Harry schien einen Augenblick nachzudenken. „Gut, ich geh
sie fragen."
„Jetzt?", erwiderte Ron verblüfft.
„Ja, jetzt. Ich will wissen, ob Hermine Recht hat. Ob er wirklich
mein Bruder ist."
Ob dem entschlossenen Ausdruck in seinem Gesicht sagten Ron
und Hermine nichts mehr.
Noch einen Augenblick sah Harry seine beiden Freunde an,
dann stand er auf und verließ die Bibliothek.

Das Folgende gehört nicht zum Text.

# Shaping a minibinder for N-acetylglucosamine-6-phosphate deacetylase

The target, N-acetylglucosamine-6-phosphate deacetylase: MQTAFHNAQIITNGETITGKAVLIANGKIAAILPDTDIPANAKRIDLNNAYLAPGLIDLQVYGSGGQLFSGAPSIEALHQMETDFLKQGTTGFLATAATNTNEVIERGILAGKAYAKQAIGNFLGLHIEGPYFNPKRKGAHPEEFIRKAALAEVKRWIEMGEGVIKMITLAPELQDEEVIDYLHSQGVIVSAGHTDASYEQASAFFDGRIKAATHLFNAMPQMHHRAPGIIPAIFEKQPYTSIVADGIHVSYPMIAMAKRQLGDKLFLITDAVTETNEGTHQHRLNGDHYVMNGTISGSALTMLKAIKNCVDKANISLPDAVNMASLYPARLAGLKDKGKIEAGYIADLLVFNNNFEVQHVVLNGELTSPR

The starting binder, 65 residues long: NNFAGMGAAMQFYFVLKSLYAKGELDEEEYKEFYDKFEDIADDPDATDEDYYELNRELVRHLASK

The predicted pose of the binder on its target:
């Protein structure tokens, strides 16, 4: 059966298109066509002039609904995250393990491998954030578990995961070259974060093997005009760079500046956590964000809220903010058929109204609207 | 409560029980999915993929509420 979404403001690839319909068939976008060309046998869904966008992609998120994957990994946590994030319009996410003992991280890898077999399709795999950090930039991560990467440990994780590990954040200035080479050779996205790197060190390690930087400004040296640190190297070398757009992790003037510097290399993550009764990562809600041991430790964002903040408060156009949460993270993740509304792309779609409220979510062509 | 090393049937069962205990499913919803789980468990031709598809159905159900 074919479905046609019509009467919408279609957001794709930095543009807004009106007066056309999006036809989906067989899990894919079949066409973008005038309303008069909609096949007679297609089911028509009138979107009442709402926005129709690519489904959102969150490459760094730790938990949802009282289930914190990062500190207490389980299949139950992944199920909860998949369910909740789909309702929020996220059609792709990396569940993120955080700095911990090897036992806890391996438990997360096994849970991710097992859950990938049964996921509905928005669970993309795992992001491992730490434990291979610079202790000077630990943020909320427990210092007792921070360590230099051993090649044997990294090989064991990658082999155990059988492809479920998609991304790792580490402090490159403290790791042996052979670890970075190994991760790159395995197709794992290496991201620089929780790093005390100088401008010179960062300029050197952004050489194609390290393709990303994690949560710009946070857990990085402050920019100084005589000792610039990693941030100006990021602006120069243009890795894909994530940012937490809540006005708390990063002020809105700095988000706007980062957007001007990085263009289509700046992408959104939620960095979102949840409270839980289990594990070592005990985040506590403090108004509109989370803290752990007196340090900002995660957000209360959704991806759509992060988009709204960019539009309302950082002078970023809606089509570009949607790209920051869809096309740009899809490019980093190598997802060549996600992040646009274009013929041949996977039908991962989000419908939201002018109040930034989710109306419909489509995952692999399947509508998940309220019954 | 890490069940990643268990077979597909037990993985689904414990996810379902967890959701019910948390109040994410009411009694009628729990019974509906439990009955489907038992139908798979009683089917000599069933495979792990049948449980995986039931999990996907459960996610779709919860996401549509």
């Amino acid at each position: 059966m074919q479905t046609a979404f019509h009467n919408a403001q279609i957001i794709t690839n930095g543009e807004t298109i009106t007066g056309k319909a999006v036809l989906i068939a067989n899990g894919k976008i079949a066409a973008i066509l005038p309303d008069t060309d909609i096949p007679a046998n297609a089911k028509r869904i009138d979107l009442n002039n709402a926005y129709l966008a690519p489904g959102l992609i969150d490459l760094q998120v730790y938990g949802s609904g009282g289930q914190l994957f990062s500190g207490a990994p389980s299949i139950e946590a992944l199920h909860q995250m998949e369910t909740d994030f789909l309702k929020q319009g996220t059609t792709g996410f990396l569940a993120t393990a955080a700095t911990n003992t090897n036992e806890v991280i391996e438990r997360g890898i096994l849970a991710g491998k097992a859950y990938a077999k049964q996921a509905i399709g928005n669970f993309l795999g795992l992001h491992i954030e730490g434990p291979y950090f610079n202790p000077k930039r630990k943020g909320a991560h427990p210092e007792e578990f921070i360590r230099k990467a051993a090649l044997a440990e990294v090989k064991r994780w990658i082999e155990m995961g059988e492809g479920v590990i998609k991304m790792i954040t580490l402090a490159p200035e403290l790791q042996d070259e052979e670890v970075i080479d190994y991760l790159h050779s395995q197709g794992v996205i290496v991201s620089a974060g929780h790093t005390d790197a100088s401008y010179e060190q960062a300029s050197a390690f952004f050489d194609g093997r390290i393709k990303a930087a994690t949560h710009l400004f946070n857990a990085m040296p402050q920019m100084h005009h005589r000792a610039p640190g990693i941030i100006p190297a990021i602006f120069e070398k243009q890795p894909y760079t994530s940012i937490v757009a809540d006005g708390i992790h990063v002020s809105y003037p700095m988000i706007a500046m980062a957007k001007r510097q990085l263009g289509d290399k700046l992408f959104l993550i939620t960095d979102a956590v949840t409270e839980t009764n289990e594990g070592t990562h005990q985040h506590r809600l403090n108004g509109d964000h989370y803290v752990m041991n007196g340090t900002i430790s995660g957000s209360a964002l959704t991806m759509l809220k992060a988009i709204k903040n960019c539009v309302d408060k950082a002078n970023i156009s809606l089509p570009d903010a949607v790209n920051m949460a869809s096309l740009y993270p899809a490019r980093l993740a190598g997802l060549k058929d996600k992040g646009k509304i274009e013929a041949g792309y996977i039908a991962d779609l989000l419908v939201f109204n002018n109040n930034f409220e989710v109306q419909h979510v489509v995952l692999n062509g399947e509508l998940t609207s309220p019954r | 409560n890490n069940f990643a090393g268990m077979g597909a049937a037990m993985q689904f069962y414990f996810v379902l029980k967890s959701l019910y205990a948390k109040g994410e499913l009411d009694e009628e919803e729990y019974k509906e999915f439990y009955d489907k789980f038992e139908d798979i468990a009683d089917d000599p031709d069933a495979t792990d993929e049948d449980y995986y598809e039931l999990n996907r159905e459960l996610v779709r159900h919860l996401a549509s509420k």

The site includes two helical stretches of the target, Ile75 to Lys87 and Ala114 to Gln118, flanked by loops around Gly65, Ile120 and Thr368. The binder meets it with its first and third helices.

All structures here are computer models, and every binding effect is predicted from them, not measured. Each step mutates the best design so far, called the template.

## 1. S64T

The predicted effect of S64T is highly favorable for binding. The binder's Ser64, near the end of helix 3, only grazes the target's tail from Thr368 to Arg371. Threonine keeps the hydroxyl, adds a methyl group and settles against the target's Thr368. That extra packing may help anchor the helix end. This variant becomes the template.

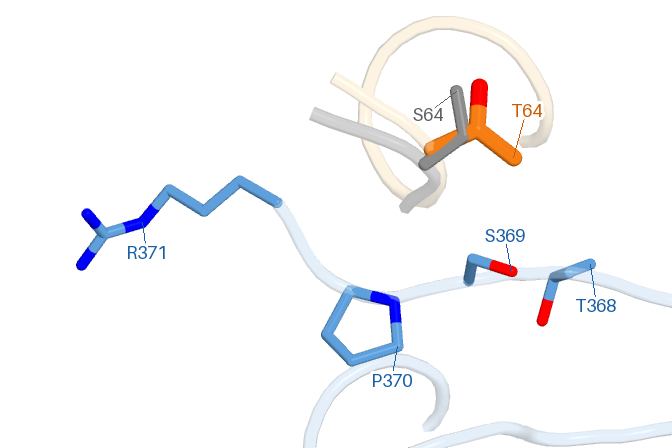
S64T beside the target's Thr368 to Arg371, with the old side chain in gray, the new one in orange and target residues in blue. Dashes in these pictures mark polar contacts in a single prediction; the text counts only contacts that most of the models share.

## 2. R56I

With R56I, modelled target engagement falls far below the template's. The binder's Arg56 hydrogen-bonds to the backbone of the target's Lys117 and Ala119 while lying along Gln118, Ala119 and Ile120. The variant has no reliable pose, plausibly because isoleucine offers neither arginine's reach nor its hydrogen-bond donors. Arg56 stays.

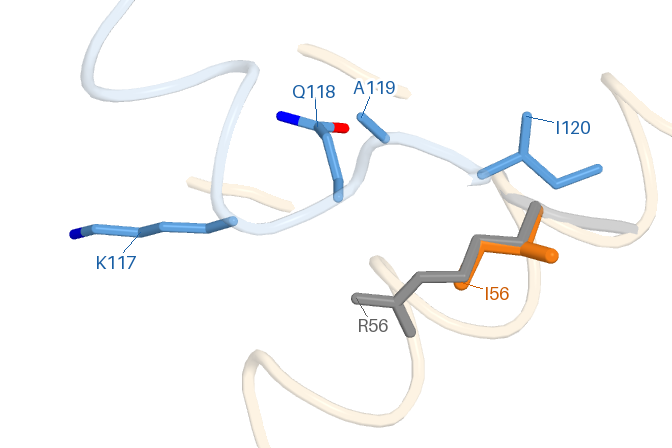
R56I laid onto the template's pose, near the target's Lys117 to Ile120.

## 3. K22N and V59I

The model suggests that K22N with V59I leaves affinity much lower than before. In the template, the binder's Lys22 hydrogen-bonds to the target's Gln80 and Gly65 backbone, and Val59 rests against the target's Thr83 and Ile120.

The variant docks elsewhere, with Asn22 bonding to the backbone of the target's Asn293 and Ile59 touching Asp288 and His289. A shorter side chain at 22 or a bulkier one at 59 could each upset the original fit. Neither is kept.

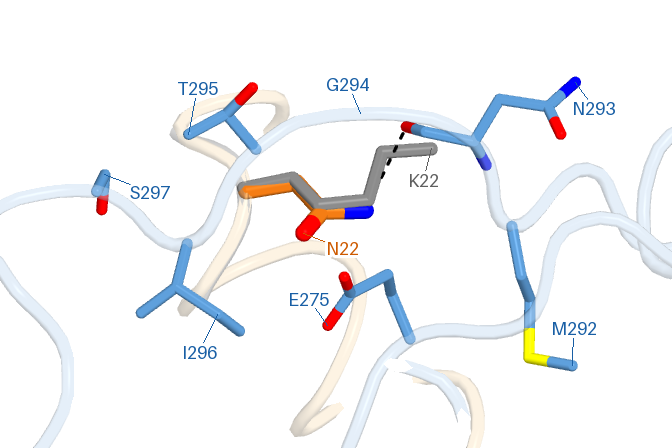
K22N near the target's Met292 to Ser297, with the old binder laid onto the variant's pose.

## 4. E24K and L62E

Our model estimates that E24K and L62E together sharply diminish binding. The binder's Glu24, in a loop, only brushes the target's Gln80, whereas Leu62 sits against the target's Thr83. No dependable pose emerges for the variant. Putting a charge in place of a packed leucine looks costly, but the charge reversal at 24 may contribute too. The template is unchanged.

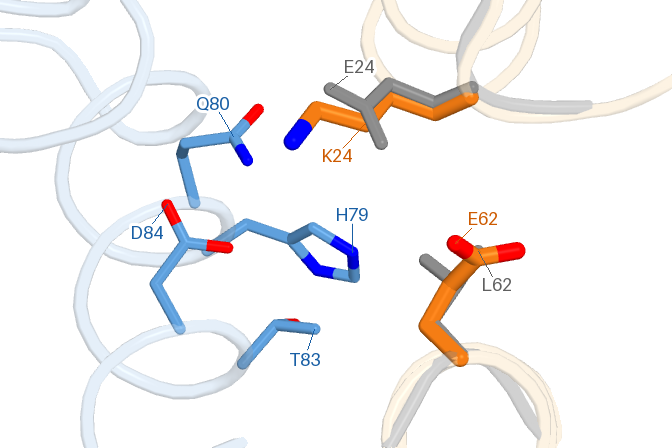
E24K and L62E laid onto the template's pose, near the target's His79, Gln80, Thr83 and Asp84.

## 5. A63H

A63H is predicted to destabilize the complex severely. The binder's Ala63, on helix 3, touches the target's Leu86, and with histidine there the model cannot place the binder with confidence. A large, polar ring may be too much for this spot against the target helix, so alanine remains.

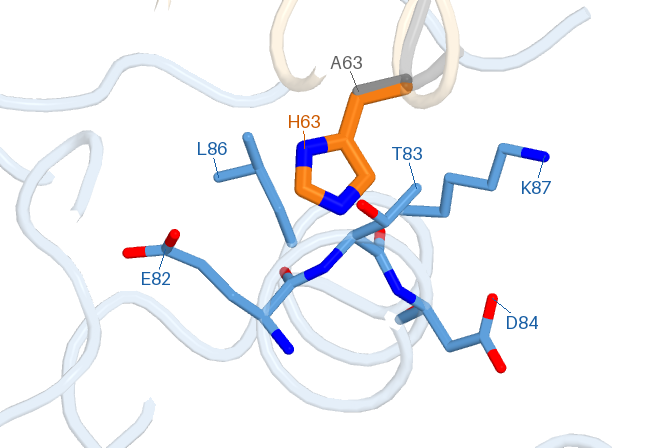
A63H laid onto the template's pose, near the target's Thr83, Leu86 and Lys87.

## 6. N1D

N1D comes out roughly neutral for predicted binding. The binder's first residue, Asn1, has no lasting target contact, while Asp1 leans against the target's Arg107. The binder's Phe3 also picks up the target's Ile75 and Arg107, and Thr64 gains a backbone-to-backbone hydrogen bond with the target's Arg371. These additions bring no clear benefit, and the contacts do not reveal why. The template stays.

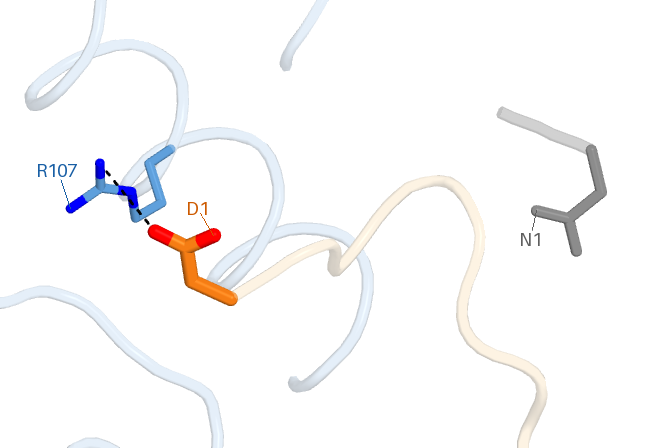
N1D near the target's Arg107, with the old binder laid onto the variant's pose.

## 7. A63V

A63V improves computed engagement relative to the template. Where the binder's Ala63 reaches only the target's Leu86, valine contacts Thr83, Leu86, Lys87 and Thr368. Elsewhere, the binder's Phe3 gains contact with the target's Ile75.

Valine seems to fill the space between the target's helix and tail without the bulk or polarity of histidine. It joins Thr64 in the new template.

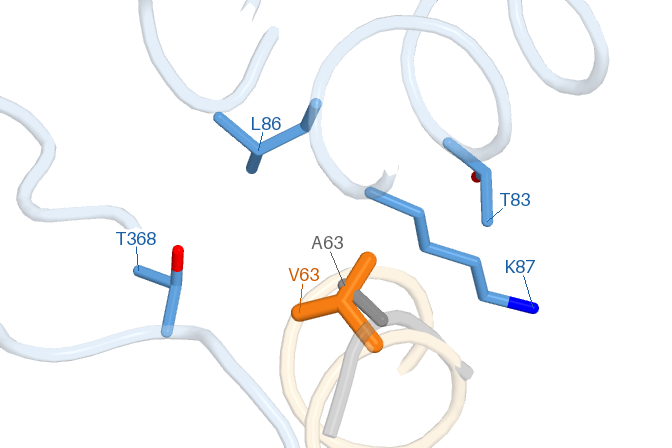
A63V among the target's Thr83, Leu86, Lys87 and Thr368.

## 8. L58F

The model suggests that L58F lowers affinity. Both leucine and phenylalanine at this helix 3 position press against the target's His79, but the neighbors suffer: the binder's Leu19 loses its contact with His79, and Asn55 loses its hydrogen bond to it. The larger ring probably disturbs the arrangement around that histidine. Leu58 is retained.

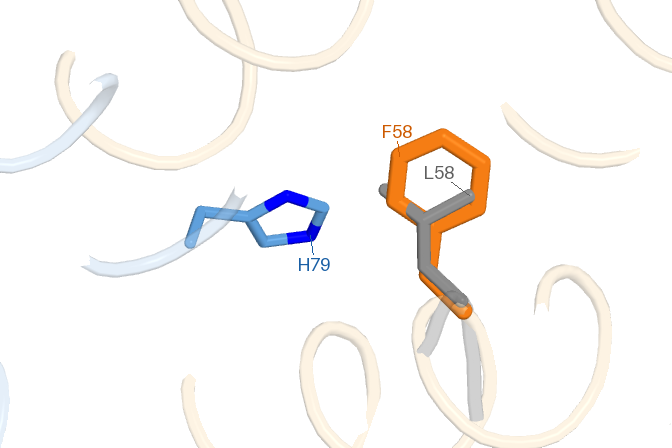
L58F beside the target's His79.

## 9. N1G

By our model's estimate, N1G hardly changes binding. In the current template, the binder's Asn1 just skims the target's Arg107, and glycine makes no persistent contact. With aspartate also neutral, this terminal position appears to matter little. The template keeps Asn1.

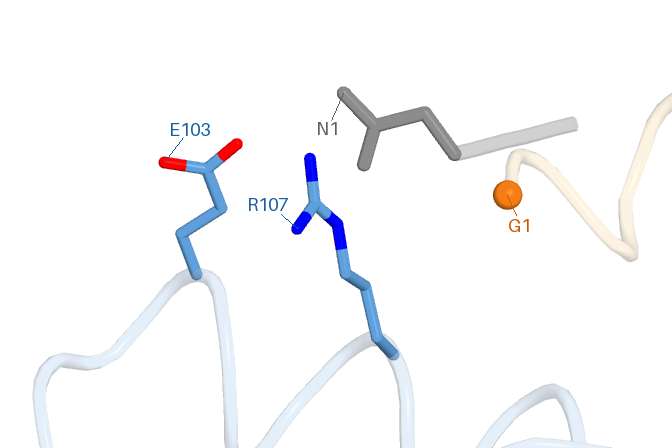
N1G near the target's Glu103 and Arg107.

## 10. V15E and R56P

„Das muss ihm echt nahe gehen.", stellte Ron mitfühlend
fest.
„Was würdest du tun, wenn du nach fünfzehn Jahren erfährst, dass du einen Bruder hast?"
****
Harry ging gedankenverloren durch die Flure von Hogwarts. Konnte es wirklich
wahr sein? Sorcery, sein Bruder? Und dann auch noch Teil einer Prophezeiung
Slytherins? Er fuhr sich mit den Fingern über seine Narbe. Wenn er wirklich
Teil einer Prophezeiung war, warum hatte Voldemort dann versucht ihn zu töten?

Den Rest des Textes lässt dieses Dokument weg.